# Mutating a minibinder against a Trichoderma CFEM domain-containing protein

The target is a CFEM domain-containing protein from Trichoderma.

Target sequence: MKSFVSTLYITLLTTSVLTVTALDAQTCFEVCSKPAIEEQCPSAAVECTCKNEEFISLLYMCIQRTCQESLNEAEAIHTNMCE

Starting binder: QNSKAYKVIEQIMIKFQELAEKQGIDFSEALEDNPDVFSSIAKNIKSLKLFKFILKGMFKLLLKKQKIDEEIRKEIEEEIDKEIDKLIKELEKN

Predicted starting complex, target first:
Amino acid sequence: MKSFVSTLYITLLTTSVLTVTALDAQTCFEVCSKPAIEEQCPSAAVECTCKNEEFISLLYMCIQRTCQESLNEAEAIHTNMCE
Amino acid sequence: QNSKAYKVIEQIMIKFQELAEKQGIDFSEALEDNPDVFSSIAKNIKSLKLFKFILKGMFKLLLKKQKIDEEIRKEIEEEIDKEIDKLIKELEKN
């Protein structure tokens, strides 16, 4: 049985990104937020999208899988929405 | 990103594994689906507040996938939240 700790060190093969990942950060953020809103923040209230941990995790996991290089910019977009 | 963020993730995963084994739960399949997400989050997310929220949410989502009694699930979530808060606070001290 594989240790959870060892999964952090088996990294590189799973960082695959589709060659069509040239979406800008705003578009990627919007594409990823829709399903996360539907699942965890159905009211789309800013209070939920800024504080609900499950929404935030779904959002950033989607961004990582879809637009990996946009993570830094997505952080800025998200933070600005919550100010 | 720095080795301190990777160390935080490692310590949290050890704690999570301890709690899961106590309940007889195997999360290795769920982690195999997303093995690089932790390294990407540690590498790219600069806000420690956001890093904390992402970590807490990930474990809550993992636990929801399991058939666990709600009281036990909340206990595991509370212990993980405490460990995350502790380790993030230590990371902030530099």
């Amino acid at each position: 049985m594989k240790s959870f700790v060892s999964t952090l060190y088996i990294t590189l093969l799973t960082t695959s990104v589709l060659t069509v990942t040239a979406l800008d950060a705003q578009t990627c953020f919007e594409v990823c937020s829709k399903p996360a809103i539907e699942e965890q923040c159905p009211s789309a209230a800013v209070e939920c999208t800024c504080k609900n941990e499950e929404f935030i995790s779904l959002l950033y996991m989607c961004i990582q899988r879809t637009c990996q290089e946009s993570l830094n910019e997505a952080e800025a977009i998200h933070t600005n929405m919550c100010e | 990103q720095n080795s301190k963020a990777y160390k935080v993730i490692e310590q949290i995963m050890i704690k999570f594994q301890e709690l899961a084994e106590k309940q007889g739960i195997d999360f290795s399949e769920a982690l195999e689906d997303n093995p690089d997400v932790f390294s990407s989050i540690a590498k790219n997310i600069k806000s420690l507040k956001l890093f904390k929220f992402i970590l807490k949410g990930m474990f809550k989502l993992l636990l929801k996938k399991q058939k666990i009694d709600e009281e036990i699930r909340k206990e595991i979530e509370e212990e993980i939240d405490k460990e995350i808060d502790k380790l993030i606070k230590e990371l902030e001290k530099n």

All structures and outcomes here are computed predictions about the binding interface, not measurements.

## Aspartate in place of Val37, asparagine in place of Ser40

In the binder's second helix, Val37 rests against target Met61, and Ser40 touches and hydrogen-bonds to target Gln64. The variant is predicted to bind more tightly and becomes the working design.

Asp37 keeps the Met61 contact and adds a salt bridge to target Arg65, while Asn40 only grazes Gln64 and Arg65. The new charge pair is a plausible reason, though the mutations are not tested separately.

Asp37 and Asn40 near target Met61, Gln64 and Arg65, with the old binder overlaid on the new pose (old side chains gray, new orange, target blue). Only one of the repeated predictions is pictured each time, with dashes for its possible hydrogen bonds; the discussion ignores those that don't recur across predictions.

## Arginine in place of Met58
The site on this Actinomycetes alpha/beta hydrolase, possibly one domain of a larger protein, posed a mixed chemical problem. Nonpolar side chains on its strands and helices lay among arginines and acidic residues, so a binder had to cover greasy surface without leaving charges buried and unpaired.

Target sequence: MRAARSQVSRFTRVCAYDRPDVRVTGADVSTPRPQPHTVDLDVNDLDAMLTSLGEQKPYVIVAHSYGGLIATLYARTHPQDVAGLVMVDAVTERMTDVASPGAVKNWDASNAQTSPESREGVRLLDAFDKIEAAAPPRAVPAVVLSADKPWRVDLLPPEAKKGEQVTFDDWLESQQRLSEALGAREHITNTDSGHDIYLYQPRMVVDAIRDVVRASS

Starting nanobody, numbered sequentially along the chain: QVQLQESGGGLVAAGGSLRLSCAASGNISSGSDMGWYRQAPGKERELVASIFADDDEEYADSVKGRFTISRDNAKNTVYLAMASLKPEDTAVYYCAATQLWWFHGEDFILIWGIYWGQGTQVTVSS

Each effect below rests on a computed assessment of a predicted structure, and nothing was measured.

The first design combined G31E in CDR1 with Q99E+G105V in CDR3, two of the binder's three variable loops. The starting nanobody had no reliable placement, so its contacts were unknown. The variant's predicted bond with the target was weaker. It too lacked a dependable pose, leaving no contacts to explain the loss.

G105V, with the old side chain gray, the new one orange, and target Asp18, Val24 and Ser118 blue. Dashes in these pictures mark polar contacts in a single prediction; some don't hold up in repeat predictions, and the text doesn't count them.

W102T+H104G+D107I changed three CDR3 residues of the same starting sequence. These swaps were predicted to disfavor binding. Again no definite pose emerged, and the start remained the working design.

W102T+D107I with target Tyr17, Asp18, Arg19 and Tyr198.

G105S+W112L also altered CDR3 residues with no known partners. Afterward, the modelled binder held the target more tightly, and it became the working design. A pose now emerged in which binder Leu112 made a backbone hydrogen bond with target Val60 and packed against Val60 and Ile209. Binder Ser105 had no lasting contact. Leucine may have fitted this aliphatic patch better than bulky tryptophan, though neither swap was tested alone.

*INSTRUCTIONS FOR THE TASK*.
The answer must consist solely of the number of lines in the listing that include the string "MKSFVSTLYITLLTTSVLTVTALDAQTCFEVCSKPAIEEQCPSAAVECTCKNEEFISLLYMCIQRTCQESLNEAEAIHTNMCE".

*OUTPUT FOR THIS EXERCISE*.
2